= Prompt =
Take the material below and extract the lines from the one with "Glutamate in place of Asp54, with" through the one with "Isoleucine in place of Val31 and", word for word, without pictures.
──────────────────────────────
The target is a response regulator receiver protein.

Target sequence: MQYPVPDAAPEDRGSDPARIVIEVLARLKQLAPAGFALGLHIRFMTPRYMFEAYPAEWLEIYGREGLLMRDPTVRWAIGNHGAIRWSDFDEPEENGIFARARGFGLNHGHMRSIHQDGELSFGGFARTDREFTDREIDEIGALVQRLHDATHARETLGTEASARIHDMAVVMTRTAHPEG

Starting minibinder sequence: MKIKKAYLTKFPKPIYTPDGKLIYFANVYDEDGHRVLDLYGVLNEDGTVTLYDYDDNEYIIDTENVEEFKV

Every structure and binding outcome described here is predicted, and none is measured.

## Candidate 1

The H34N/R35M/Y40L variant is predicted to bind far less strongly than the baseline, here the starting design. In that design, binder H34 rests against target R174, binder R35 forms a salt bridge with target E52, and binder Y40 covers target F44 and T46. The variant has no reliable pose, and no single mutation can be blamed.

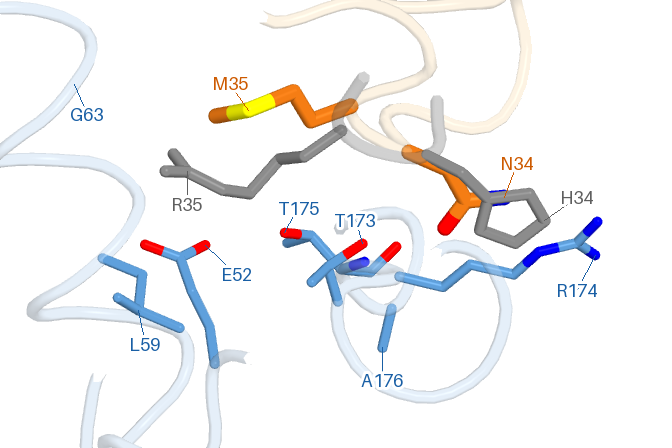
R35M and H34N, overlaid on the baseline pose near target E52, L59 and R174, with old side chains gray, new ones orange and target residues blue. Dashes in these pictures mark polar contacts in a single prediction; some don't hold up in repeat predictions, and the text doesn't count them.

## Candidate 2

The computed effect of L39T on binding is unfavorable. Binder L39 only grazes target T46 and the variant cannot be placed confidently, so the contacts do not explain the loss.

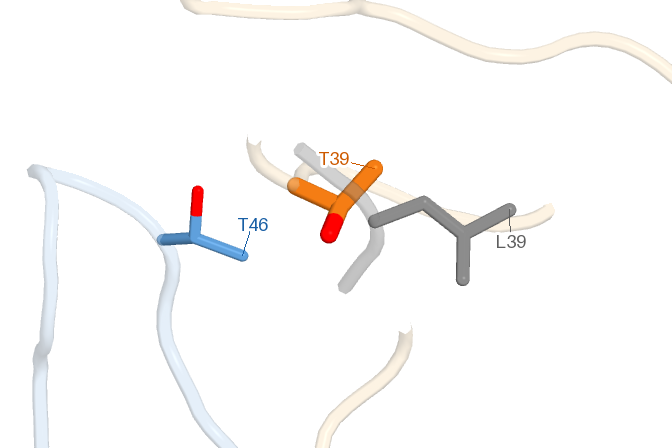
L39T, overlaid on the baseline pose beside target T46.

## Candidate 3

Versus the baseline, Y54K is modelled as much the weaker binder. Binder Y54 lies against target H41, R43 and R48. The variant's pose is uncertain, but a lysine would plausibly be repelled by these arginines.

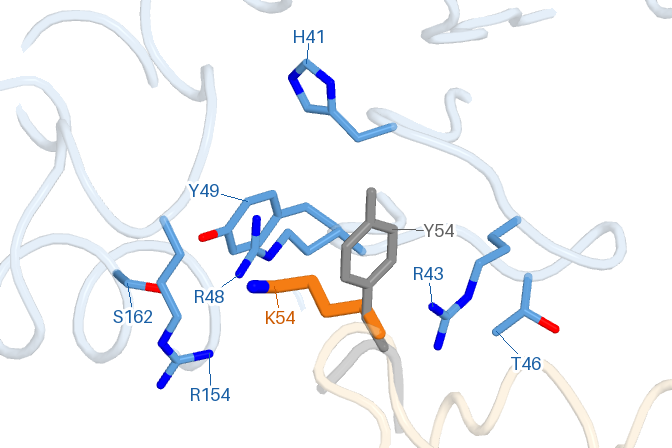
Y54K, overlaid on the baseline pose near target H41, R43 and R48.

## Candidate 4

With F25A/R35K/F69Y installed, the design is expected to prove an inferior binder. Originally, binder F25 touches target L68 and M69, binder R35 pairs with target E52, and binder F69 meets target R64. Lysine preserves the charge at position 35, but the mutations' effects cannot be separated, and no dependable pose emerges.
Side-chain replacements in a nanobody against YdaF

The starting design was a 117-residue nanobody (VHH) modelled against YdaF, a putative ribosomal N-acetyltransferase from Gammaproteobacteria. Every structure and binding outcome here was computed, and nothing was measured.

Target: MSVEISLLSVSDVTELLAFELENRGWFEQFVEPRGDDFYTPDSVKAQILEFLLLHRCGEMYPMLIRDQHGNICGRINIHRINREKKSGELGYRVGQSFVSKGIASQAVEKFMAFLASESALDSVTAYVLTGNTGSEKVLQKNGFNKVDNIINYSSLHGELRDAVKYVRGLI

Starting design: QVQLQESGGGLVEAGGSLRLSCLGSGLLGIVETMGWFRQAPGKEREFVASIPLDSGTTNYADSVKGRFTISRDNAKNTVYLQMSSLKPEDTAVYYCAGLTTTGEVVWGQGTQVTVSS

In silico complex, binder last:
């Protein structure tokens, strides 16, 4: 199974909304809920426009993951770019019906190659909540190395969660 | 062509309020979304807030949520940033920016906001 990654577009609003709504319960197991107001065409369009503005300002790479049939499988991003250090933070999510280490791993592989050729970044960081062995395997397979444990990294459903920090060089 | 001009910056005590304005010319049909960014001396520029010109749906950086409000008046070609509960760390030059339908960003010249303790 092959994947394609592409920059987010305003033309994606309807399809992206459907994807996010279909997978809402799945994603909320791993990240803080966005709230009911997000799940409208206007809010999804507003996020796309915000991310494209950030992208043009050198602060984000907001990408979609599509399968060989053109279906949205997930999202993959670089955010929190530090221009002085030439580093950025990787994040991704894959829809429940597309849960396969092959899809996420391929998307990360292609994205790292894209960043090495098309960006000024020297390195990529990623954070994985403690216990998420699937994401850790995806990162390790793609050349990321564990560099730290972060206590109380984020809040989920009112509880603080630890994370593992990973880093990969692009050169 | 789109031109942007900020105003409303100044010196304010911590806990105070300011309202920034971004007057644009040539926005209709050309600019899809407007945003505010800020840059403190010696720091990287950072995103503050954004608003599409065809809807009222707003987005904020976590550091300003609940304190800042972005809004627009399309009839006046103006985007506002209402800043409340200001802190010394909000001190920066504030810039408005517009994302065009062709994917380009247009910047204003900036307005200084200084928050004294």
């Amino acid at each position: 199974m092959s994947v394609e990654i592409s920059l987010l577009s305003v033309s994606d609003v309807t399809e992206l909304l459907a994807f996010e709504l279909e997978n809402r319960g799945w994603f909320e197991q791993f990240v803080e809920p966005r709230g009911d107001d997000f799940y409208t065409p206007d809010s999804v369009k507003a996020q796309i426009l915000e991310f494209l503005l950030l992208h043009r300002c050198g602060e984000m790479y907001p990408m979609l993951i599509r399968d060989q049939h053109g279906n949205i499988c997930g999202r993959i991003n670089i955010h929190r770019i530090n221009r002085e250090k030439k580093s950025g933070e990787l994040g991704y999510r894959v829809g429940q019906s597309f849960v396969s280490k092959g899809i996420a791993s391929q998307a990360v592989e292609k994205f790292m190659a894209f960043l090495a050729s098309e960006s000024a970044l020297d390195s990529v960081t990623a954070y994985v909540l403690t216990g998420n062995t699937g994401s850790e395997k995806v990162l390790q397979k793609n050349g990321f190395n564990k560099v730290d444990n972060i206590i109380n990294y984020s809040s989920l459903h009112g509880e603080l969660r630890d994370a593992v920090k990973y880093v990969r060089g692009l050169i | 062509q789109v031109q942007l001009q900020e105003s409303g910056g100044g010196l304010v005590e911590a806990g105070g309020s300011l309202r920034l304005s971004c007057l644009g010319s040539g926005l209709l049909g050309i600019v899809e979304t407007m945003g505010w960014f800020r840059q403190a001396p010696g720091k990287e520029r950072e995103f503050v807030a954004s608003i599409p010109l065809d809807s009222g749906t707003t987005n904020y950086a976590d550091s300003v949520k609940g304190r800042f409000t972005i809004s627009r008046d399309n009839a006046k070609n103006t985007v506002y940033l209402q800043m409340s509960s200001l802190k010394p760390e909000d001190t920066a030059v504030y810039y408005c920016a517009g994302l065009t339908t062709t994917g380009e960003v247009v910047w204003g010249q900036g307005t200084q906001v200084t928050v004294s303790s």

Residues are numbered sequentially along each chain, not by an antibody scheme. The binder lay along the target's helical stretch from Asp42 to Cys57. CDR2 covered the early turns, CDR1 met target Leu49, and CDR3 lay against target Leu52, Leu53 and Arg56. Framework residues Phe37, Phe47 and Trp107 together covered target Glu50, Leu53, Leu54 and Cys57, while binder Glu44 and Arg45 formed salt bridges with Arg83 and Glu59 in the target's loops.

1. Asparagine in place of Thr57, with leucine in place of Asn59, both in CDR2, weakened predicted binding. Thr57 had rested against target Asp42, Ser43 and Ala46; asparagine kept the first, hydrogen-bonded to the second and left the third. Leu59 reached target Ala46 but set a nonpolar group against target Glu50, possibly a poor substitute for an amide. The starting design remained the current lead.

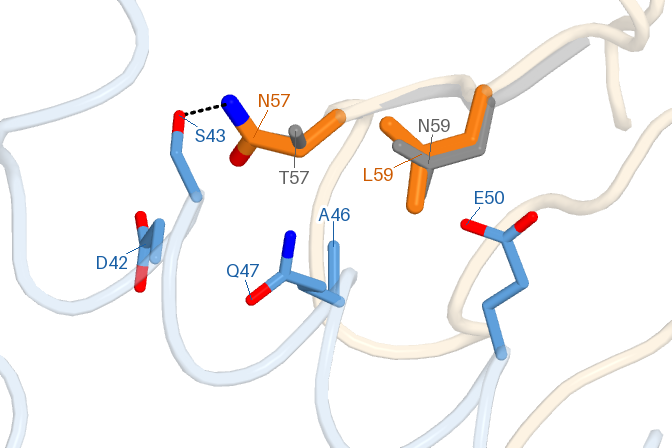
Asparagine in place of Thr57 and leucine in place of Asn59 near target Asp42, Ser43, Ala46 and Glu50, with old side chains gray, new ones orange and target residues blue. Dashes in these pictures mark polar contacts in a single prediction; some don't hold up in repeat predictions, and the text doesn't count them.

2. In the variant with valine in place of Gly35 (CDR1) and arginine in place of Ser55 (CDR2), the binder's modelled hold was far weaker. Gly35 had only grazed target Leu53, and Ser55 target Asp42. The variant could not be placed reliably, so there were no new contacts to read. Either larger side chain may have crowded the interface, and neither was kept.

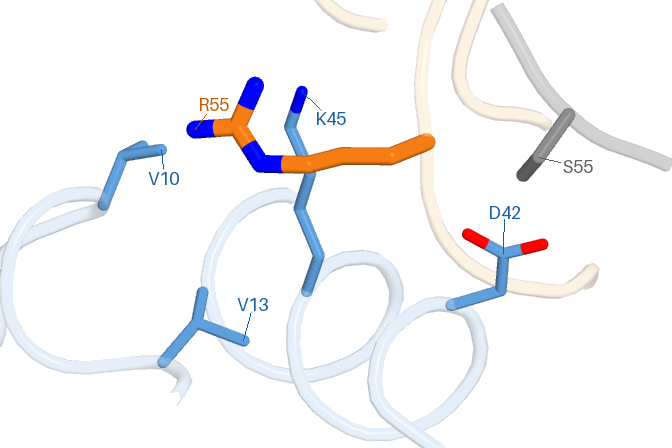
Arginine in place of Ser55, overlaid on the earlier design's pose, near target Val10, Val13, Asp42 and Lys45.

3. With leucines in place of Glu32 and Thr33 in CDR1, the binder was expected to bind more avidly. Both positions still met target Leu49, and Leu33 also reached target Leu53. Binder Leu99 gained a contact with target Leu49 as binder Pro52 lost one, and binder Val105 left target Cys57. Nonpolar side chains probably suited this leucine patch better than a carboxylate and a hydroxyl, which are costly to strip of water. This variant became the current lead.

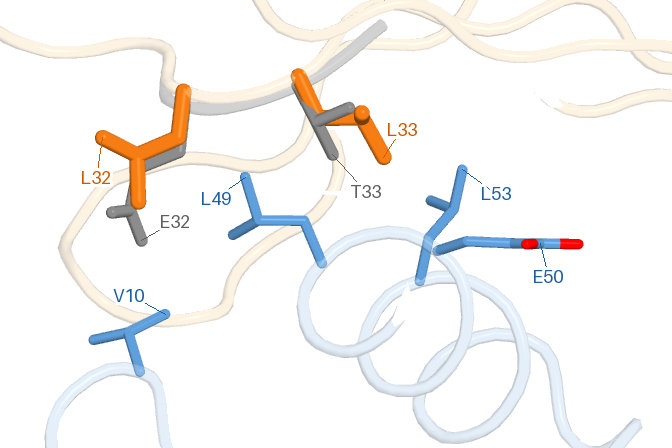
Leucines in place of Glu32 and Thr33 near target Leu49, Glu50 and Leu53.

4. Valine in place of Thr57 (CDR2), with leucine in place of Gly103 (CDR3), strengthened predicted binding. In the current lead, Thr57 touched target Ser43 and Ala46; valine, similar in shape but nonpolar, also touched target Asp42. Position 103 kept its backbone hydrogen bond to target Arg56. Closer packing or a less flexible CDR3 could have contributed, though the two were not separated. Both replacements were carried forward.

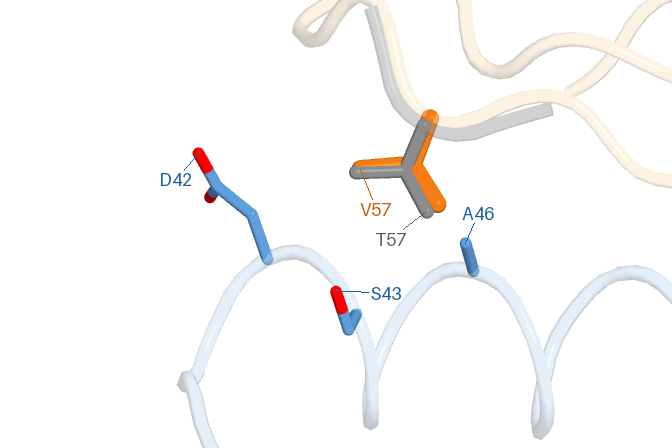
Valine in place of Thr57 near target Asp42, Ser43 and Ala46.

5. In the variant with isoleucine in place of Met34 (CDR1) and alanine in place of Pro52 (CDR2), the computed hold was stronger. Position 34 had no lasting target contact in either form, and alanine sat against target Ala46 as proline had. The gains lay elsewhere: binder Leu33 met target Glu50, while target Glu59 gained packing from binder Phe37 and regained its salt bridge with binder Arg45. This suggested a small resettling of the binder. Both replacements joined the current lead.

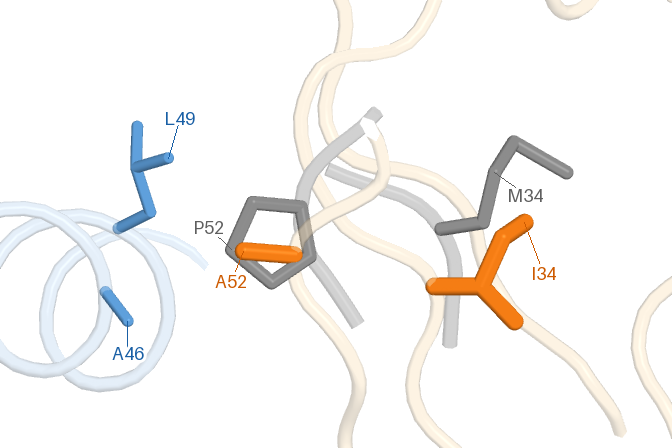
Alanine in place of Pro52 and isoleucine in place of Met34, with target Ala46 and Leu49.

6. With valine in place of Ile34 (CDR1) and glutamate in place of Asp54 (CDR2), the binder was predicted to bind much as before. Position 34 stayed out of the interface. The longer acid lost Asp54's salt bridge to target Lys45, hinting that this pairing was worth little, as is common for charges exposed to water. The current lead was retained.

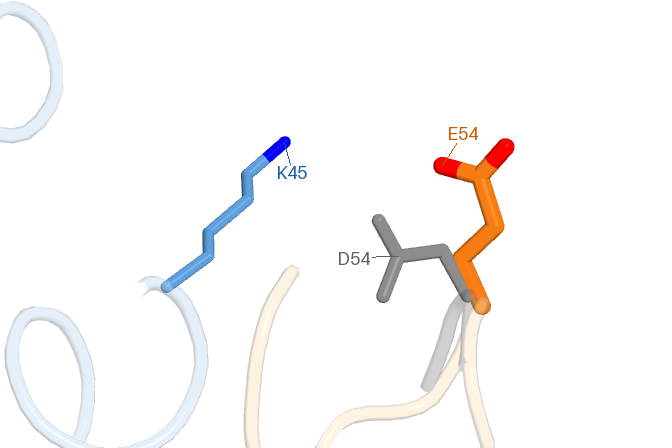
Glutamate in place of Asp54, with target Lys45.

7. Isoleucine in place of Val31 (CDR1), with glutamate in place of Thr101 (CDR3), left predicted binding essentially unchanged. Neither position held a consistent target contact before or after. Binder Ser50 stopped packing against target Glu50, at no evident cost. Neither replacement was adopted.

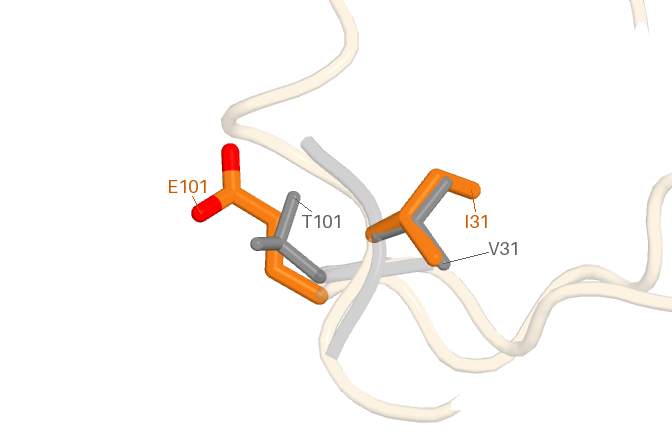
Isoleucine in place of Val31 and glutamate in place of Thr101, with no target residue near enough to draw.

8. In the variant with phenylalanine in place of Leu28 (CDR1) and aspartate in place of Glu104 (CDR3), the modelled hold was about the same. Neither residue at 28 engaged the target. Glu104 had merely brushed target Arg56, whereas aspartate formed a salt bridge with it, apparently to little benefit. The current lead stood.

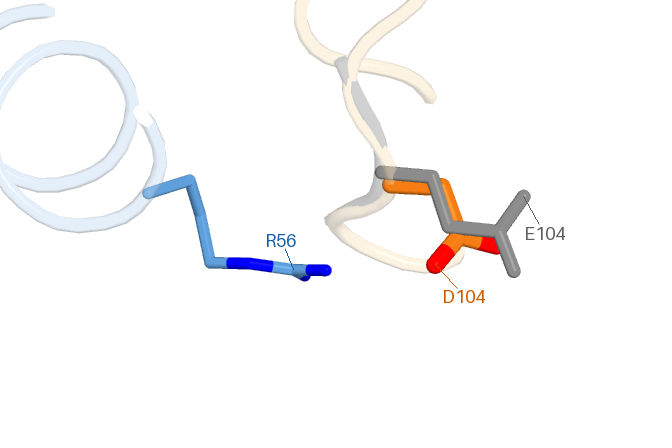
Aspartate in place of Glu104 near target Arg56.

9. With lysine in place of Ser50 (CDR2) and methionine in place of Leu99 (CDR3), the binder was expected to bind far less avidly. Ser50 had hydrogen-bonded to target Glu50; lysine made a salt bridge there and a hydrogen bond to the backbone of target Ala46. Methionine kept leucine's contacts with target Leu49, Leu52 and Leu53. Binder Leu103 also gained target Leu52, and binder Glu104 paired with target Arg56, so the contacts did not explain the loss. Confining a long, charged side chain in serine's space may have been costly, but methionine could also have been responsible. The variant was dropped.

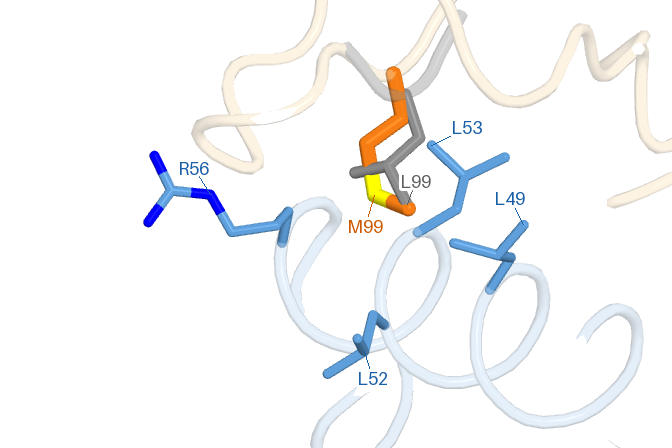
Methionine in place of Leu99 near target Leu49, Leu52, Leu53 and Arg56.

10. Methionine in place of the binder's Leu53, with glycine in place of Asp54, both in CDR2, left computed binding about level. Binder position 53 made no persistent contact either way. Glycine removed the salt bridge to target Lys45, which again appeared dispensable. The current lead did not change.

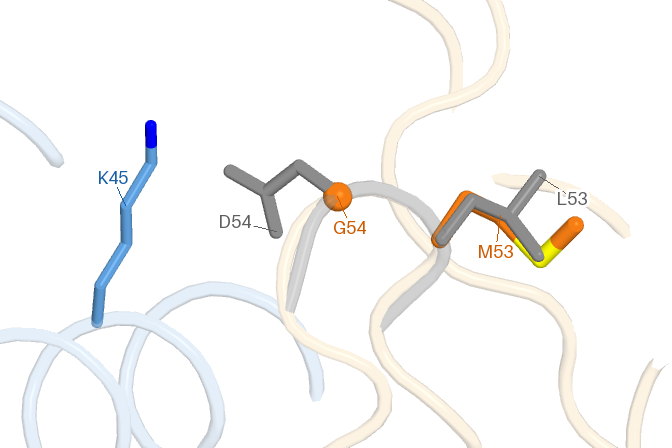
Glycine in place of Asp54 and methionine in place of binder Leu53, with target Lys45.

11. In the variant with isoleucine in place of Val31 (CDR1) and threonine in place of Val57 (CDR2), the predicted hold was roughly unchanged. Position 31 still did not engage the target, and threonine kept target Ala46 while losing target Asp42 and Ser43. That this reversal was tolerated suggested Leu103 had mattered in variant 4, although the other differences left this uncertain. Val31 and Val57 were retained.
──────────────────────────────
= Answer section =
Glutamate in place of Asp54, with target Lys45.

7. Isoleucine in place of Val31 (CDR1), with glutamate in place of Thr101 (CDR3), left predicted binding essentially unchanged. Neither position held a consistent target contact before or after. Binder Ser50 stopped packing against target Glu50, at no evident cost. Neither replacement was adopted.

Isoleucine in place of Val31 and glutamate in place of Thr101, with no target residue near enough to draw.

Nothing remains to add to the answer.